Exercise objective
Find and copy each line of the data that includes "pose".

Exercise inputs
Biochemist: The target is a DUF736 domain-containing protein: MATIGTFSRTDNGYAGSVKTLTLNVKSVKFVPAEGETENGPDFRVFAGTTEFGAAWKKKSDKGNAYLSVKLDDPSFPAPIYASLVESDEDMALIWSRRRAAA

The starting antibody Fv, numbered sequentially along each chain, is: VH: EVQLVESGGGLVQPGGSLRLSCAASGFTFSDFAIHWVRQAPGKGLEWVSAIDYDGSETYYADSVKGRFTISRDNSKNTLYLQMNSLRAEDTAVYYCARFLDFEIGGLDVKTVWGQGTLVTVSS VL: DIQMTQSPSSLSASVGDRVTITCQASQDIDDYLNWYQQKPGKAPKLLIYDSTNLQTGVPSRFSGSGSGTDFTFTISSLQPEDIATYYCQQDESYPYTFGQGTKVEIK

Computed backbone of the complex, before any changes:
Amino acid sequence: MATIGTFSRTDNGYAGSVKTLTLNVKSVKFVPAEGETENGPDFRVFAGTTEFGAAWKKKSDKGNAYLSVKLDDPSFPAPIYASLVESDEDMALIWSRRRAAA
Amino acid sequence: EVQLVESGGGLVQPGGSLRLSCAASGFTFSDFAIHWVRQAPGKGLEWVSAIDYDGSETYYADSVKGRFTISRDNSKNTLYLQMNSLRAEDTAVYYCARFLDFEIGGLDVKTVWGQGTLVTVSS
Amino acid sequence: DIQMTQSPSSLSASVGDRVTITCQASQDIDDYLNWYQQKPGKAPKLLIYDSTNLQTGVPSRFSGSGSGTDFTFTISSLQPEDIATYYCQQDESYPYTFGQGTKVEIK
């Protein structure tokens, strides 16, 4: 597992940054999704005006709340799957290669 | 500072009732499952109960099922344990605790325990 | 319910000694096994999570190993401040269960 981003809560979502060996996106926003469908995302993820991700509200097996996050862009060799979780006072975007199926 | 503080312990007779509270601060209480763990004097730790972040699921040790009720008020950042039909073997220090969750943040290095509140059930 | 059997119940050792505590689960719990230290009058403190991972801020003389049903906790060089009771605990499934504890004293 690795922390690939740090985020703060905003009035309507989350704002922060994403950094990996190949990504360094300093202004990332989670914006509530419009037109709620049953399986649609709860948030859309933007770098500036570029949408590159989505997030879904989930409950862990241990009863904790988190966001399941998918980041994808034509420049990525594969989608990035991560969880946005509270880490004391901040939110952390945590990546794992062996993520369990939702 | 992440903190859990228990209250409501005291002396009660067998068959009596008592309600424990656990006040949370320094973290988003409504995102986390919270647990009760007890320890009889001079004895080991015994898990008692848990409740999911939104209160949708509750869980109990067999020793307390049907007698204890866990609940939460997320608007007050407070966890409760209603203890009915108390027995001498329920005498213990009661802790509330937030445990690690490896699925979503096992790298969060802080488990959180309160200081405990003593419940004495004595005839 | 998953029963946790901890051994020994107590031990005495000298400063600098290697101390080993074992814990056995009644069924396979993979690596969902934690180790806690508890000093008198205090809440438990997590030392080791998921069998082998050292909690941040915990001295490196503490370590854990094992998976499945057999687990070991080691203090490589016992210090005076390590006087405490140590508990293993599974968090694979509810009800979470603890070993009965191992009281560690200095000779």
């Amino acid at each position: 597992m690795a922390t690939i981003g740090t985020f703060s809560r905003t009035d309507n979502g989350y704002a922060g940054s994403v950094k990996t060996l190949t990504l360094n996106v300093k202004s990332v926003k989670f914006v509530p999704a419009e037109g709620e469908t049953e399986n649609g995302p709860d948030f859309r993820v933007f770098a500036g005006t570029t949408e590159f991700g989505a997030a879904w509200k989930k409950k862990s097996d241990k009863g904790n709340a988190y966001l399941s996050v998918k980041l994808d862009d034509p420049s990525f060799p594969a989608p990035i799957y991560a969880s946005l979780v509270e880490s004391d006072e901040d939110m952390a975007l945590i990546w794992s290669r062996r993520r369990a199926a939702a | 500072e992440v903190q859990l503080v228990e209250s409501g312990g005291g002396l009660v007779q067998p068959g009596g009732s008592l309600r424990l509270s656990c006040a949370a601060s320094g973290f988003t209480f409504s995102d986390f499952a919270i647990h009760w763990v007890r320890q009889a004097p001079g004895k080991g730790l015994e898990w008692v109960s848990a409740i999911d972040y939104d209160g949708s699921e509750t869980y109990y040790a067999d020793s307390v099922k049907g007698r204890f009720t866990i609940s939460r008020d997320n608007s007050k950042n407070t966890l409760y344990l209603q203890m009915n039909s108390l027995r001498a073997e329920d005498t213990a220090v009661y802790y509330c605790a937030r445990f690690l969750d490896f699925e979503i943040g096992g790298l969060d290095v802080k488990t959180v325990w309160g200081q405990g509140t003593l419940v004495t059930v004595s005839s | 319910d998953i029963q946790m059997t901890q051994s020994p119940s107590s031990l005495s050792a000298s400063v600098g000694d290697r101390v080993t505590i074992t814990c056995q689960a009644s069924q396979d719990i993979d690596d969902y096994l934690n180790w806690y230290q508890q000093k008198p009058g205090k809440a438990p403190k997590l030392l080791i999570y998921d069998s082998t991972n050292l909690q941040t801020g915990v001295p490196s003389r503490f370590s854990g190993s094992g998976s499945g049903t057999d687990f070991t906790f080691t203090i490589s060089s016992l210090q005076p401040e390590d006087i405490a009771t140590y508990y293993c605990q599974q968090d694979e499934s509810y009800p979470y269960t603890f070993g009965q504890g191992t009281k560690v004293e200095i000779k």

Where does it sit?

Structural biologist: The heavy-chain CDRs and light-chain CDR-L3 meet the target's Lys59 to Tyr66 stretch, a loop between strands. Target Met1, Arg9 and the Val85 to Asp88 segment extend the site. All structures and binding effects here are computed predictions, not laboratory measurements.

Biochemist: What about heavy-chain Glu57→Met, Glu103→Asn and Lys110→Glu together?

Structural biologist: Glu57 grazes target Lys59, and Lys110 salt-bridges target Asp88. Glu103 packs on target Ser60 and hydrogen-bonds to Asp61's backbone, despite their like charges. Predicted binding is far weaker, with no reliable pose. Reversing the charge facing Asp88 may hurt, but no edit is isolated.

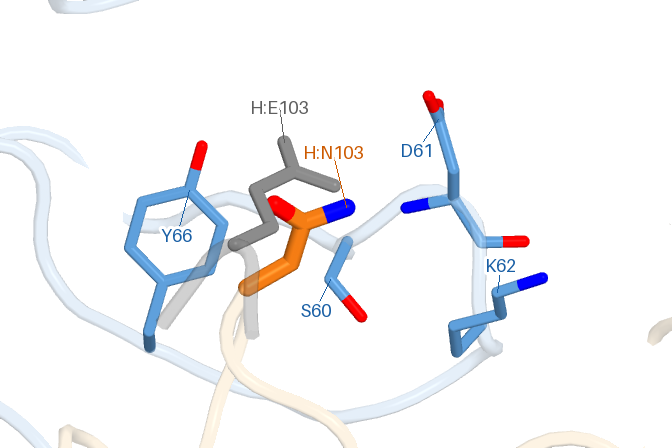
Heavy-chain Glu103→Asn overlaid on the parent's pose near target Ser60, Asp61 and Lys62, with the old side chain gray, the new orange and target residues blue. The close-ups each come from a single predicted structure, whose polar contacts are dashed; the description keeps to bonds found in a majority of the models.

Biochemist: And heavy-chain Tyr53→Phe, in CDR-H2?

Task result
Structural biologist: Glu57 grazes target Lys59, and Lys110 salt-bridges target Asp88. Glu103 packs on target Ser60 and hydrogen-bonds to Asp61's backbone, despite their like charges. Predicted binding is far weaker, with no reliable pose. Reversing the charge facing Asp88 may hurt, but no edit is isolated.
Heavy-chain Glu103→Asn overlaid on the parent's pose near target Ser60, Asp61 and Lys62, with the old side chain gray, the new orange and target residues blue. The close-ups each come from a single predicted structure, whose polar contacts are dashed; the description keeps to bonds found in a majority of the models.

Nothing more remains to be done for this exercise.